### Task statement
Below, find the line containing "A: Yes, it is" and the line containing "## P101H/I102K"; reproduce exactly those two and every line between them, omitting pictures.

************

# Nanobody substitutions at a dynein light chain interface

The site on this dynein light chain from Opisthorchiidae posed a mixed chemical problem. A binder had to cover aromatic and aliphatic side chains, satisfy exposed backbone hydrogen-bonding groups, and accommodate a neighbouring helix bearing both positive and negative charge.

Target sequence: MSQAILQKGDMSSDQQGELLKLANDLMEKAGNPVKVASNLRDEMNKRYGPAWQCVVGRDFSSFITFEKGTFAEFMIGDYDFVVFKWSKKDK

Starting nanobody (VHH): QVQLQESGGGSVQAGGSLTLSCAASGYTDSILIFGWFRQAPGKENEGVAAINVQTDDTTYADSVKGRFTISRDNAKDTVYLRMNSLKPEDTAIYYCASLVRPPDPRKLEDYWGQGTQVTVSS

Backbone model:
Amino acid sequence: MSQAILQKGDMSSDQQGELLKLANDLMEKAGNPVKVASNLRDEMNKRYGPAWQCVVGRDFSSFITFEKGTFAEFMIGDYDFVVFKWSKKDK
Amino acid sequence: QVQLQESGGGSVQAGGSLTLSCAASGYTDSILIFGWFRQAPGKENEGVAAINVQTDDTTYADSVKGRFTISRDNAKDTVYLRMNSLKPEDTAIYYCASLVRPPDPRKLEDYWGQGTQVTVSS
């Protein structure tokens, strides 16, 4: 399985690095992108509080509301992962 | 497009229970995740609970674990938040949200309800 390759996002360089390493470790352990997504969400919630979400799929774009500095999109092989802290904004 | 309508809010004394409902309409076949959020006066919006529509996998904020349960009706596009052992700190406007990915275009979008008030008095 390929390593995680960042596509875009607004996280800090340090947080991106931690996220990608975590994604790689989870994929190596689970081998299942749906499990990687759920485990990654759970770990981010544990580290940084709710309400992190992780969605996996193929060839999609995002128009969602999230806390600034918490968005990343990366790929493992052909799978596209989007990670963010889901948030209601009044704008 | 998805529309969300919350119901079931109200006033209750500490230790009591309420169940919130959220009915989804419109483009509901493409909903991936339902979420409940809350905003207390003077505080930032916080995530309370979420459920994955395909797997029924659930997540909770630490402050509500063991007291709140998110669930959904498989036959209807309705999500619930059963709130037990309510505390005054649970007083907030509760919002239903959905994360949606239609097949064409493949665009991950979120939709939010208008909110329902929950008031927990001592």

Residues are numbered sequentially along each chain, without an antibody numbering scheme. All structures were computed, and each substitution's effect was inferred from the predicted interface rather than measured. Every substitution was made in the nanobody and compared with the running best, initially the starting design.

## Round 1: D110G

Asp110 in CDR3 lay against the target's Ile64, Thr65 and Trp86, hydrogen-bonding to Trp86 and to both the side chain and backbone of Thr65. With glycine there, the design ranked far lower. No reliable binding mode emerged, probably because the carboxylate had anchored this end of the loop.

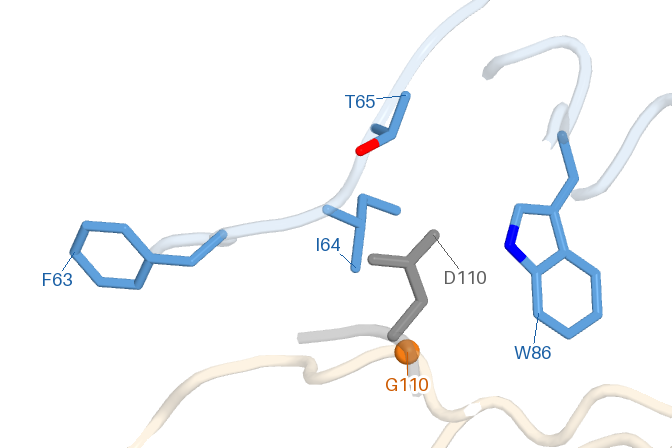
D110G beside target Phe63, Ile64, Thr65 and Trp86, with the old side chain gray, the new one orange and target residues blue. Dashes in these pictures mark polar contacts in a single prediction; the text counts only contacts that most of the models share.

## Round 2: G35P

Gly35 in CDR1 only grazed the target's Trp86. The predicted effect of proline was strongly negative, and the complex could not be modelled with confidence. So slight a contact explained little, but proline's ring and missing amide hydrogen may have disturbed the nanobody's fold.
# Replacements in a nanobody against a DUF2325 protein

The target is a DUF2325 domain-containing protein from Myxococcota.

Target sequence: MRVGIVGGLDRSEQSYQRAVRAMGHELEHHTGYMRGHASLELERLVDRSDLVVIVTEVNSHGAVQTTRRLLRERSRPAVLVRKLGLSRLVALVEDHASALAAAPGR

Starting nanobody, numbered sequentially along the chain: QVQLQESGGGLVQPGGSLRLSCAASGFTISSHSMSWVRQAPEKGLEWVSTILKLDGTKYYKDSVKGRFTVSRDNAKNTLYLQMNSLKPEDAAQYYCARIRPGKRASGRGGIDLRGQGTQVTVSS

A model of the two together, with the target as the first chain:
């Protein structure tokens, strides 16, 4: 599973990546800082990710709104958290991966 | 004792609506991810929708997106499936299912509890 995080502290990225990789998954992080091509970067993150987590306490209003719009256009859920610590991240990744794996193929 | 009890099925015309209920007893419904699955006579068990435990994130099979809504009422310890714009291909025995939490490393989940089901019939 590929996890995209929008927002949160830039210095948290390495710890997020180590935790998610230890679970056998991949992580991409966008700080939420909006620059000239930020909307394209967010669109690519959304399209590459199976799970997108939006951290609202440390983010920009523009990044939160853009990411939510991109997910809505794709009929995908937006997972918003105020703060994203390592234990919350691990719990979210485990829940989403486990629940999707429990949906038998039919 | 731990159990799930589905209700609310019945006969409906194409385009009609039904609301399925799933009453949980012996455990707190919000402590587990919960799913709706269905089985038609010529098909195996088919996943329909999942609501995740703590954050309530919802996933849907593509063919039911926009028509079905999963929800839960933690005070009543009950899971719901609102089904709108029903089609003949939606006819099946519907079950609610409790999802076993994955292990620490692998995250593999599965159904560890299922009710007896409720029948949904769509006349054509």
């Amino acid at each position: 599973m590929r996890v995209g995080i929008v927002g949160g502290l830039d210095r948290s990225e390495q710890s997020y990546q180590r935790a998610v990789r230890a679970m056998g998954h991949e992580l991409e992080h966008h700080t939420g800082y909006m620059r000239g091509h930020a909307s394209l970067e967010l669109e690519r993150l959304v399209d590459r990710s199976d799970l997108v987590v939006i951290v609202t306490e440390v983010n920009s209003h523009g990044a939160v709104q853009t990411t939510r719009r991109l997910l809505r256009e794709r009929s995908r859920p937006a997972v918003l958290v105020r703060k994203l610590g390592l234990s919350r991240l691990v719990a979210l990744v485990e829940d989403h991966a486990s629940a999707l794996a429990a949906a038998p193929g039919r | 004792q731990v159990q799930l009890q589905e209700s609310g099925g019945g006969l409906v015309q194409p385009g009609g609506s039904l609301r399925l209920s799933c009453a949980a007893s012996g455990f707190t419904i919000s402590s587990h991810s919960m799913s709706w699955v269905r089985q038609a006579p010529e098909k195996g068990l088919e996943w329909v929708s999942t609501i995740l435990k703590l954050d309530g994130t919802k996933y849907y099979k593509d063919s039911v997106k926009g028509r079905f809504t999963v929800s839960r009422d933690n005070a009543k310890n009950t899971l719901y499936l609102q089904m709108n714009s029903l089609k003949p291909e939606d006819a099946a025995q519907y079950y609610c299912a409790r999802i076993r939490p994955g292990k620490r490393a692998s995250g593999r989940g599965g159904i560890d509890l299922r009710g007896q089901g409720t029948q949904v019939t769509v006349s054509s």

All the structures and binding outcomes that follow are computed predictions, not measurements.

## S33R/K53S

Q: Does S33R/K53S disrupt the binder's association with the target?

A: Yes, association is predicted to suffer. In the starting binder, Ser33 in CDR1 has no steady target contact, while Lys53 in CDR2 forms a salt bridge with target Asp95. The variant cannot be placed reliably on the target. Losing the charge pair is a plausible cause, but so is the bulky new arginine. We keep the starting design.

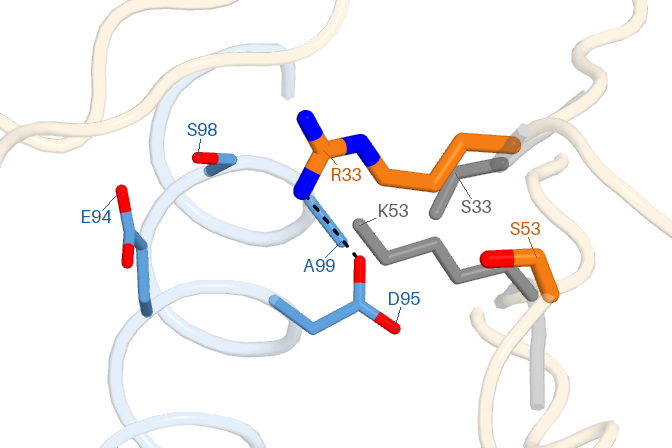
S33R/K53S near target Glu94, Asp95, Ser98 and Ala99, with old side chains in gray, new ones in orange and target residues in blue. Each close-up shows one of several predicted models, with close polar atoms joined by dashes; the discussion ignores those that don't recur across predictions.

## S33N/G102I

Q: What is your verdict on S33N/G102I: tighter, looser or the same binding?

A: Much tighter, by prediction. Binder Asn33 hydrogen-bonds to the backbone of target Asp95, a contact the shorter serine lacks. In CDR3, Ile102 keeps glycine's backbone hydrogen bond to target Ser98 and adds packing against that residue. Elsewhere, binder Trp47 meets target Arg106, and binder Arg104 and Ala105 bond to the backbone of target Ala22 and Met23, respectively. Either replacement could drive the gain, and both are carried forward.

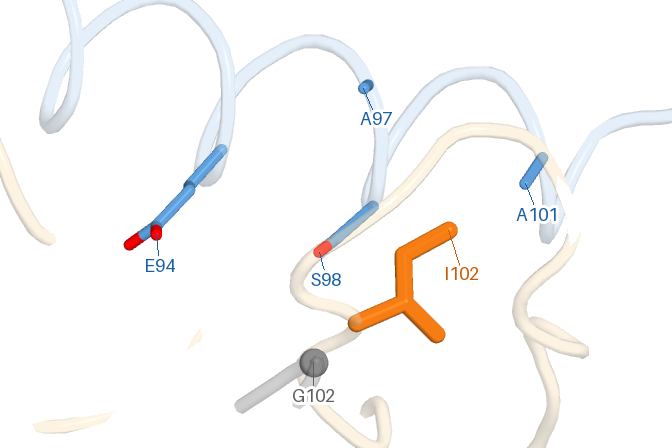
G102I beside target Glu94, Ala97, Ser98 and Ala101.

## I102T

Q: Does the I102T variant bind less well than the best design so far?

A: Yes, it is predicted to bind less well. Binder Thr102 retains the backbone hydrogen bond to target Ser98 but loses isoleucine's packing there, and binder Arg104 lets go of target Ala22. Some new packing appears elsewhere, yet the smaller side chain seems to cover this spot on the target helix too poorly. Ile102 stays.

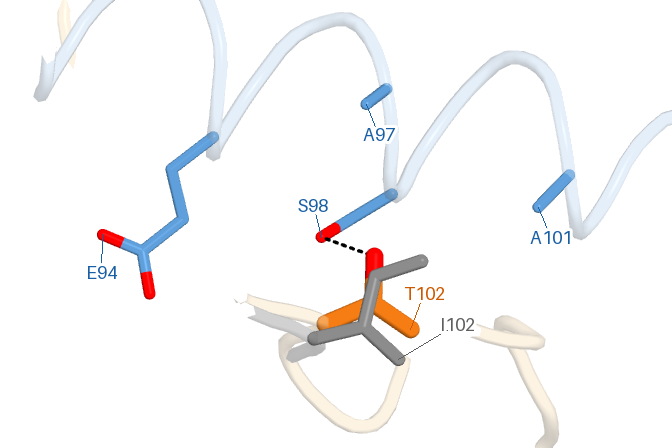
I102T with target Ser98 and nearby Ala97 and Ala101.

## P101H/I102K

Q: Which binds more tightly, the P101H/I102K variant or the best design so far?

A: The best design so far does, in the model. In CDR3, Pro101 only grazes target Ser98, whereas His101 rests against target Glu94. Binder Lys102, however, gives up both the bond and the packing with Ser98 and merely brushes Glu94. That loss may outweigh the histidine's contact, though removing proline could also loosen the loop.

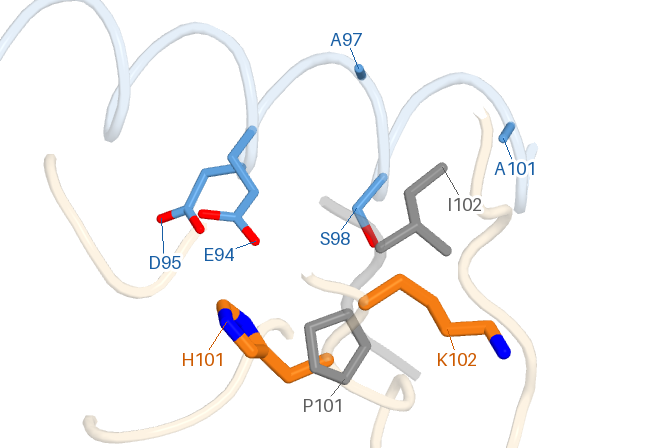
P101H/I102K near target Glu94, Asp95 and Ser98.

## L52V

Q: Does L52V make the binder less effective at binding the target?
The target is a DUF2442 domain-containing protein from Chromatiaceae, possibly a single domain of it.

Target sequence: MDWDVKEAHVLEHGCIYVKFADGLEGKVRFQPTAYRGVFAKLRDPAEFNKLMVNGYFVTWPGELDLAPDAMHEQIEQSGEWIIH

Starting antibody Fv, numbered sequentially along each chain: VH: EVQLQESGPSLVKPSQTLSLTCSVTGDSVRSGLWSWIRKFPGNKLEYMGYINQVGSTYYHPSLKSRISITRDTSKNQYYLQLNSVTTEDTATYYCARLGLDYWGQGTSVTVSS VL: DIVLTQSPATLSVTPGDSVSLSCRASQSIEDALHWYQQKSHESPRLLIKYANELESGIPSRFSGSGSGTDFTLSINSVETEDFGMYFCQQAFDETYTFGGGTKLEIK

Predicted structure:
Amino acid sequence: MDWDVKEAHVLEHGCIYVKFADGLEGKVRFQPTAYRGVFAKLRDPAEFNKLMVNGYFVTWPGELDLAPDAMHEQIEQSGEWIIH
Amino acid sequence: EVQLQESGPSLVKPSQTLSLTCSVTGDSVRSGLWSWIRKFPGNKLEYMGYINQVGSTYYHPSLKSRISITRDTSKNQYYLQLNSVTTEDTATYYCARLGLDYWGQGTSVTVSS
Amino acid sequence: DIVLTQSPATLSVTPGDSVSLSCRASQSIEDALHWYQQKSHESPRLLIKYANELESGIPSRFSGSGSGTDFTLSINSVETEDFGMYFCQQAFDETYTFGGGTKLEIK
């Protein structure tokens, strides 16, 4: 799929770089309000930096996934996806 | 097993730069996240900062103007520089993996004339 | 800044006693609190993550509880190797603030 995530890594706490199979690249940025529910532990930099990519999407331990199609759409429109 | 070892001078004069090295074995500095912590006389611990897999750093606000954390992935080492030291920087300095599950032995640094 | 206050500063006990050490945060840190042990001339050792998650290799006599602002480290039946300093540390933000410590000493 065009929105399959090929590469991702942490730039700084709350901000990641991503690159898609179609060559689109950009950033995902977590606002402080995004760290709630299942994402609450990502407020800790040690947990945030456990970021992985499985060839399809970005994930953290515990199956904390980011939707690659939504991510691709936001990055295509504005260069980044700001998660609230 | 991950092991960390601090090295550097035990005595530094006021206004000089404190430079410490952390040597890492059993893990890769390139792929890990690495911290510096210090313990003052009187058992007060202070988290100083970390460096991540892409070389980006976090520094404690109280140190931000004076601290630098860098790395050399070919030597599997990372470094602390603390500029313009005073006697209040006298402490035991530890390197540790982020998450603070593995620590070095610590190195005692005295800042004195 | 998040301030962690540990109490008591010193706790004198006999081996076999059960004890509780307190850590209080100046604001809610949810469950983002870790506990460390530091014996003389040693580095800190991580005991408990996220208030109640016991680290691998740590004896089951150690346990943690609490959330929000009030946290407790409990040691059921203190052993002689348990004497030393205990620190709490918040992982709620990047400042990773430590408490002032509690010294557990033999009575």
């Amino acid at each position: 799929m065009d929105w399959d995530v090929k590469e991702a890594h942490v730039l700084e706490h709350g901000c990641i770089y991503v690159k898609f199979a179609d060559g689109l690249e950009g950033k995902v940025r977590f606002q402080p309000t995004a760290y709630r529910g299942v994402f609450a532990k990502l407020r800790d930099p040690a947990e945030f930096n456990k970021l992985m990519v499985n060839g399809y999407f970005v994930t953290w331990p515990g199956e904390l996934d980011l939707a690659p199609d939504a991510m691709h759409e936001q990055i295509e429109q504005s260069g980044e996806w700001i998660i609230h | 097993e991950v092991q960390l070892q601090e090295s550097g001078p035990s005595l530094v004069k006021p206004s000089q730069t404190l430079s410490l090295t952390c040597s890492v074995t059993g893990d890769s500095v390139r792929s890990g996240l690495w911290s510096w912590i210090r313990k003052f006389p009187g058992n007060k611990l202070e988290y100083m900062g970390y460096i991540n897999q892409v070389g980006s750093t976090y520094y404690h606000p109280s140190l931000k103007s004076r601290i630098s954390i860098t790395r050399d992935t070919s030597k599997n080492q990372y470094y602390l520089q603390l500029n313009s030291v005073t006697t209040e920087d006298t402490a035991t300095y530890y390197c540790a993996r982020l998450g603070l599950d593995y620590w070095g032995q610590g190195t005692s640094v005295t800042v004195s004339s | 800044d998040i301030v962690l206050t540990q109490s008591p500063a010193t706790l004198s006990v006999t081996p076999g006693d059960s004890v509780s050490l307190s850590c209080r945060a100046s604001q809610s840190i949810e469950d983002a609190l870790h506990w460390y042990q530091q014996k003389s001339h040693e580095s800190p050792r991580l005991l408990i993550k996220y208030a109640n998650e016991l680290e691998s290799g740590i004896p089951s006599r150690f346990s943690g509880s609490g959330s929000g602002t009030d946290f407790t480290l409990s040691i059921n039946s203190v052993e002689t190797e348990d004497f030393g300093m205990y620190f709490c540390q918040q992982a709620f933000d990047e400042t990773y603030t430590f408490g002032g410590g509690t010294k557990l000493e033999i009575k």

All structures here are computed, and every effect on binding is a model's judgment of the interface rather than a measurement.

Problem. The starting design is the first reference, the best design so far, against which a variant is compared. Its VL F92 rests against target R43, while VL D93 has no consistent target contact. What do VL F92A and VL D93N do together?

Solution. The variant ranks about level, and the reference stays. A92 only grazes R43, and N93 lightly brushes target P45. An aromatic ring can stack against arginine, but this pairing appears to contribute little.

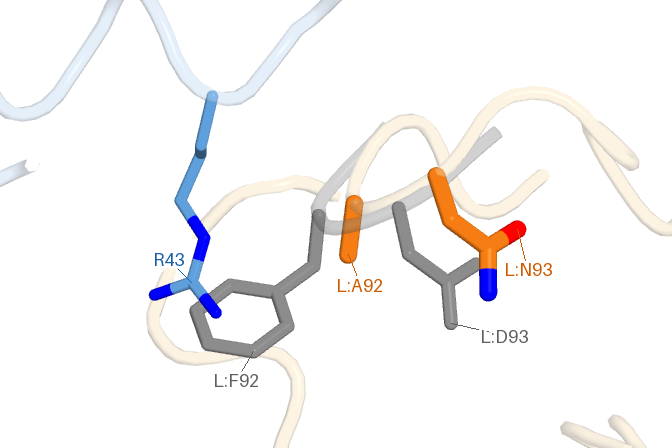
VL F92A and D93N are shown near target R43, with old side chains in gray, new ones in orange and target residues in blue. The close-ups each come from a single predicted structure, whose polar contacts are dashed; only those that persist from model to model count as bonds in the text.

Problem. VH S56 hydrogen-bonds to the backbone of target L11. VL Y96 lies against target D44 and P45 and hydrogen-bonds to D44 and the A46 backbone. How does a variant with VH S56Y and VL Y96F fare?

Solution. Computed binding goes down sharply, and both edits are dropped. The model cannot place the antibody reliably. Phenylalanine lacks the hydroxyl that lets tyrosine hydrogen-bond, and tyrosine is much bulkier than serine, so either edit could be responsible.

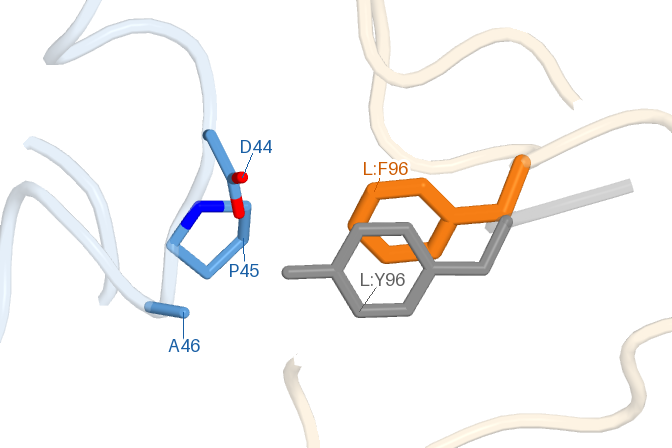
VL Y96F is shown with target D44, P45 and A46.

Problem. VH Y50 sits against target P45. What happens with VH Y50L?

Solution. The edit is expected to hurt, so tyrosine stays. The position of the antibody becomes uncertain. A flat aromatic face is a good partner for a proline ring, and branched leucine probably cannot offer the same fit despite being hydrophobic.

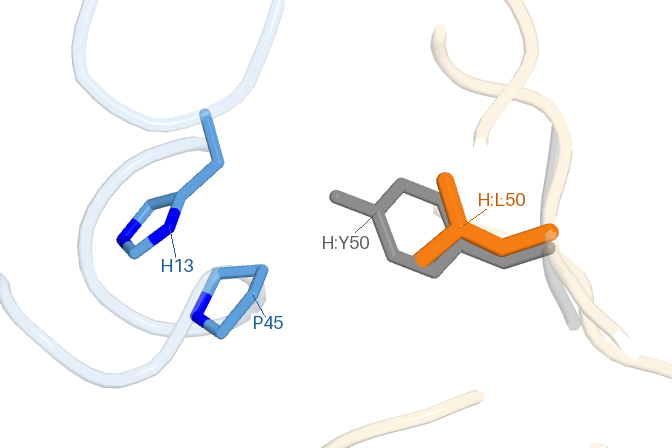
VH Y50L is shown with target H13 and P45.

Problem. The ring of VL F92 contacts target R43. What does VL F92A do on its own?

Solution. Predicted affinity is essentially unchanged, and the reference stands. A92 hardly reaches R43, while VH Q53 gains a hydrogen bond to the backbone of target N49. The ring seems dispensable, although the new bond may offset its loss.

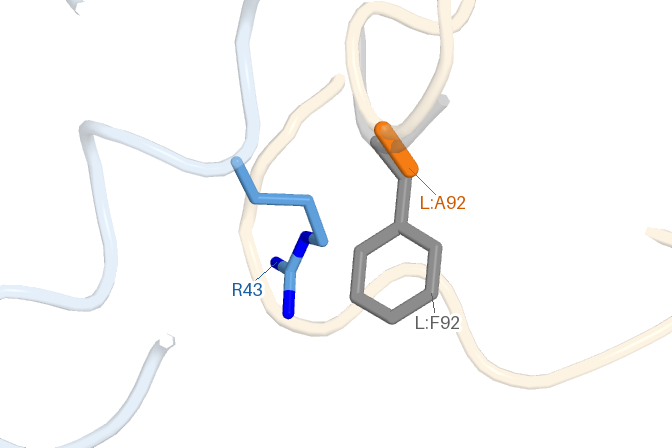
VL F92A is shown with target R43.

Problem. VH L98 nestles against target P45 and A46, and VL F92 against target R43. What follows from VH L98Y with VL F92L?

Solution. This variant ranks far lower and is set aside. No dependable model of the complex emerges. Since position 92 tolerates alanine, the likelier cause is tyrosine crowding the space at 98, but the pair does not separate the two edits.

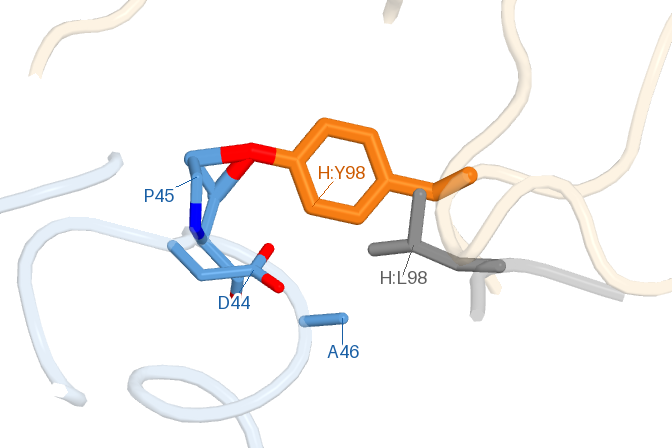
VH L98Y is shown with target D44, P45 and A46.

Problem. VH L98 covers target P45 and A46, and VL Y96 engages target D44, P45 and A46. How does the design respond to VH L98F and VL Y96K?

************

### Solved problem
A: Yes, it is predicted to bind less well. Binder Thr102 retains the backbone hydrogen bond to target Ser98 but loses isoleucine's packing there, and binder Arg104 lets go of target Ala22. Some new packing appears elsewhere, yet the smaller side chain seems to cover this spot on the target helix too poorly. Ile102 stays.

I102T with target Ser98 and nearby Ala97 and Ala101.

## P101H/I102K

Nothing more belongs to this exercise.